## TASK DETAILS
Using the material below, print the line that contains "Tyr42 to Ile", the line that contains "## Mutant 6", and every line in between, exactly and nothing else.

## DATA EXCERPTS
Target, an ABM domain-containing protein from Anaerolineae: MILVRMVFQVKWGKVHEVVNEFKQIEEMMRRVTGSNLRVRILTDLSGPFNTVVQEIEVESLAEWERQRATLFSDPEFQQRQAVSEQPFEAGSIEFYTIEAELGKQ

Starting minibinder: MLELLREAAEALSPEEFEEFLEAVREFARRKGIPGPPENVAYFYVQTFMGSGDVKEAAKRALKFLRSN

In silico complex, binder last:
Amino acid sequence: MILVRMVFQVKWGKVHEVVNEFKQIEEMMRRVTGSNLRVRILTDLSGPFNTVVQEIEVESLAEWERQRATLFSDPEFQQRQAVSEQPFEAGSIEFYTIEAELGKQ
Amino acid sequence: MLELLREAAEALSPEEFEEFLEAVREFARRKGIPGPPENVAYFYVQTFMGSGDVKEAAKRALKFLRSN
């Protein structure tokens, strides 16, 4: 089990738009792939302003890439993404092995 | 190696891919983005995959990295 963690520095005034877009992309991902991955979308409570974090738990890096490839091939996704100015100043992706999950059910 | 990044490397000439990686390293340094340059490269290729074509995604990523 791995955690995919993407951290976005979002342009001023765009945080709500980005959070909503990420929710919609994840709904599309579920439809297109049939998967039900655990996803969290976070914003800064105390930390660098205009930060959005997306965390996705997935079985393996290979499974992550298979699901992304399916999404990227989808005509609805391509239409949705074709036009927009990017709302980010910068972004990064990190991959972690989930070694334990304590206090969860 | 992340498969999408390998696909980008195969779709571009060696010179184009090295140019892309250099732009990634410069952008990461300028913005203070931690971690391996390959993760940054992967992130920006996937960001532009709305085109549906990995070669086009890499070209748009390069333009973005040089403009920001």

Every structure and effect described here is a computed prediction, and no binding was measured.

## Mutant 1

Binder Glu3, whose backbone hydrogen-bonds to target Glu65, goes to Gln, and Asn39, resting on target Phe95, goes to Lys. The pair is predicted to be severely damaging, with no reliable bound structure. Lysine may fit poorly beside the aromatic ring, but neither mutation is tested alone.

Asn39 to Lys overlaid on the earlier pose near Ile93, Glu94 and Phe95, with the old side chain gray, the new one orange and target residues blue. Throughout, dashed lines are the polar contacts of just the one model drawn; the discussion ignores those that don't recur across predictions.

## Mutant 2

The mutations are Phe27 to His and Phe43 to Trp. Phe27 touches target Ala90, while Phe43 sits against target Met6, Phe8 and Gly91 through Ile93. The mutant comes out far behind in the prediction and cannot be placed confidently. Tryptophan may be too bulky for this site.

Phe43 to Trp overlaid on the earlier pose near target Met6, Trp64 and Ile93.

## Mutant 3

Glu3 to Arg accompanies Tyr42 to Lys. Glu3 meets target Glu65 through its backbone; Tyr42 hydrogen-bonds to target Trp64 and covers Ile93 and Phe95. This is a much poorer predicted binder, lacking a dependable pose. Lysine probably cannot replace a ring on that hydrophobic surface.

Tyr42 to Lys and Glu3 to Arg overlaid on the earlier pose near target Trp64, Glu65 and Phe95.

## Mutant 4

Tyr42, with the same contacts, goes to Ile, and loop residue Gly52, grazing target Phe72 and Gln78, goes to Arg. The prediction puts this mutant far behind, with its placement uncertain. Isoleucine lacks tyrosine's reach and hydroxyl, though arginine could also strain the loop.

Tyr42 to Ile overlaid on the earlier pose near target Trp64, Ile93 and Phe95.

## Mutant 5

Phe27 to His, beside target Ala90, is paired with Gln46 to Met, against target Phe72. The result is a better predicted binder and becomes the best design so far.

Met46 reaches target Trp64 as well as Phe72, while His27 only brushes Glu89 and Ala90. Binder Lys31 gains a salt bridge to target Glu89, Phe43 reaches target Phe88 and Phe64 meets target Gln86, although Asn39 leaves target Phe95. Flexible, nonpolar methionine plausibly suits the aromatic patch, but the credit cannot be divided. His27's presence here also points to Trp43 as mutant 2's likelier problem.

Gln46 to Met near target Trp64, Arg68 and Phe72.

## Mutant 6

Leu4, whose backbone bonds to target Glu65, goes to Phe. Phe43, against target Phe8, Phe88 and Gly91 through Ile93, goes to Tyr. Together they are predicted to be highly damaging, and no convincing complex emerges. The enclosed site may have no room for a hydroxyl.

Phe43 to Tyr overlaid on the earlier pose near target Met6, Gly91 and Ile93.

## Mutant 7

## WRITTEN REPLY
Tyr42 to Ile overlaid on the earlier pose near target Trp64, Ile93 and Phe95.

## Mutant 5

Phe27 to His, beside target Ala90, is paired with Gln46 to Met, against target Phe72. The result is a better predicted binder and becomes the best design so far.

Met46 reaches target Trp64 as well as Phe72, while His27 only brushes Glu89 and Ala90. Binder Lys31 gains a salt bridge to target Glu89, Phe43 reaches target Phe88 and Phe64 meets target Gln86, although Asn39 leaves target Phe95. Flexible, nonpolar methionine plausibly suits the aromatic patch, but the credit cannot be divided. His27's presence here also points to Trp43 as mutant 2's likelier problem.

Gln46 to Met near target Trp64, Arg68 and Phe72.

## Mutant 6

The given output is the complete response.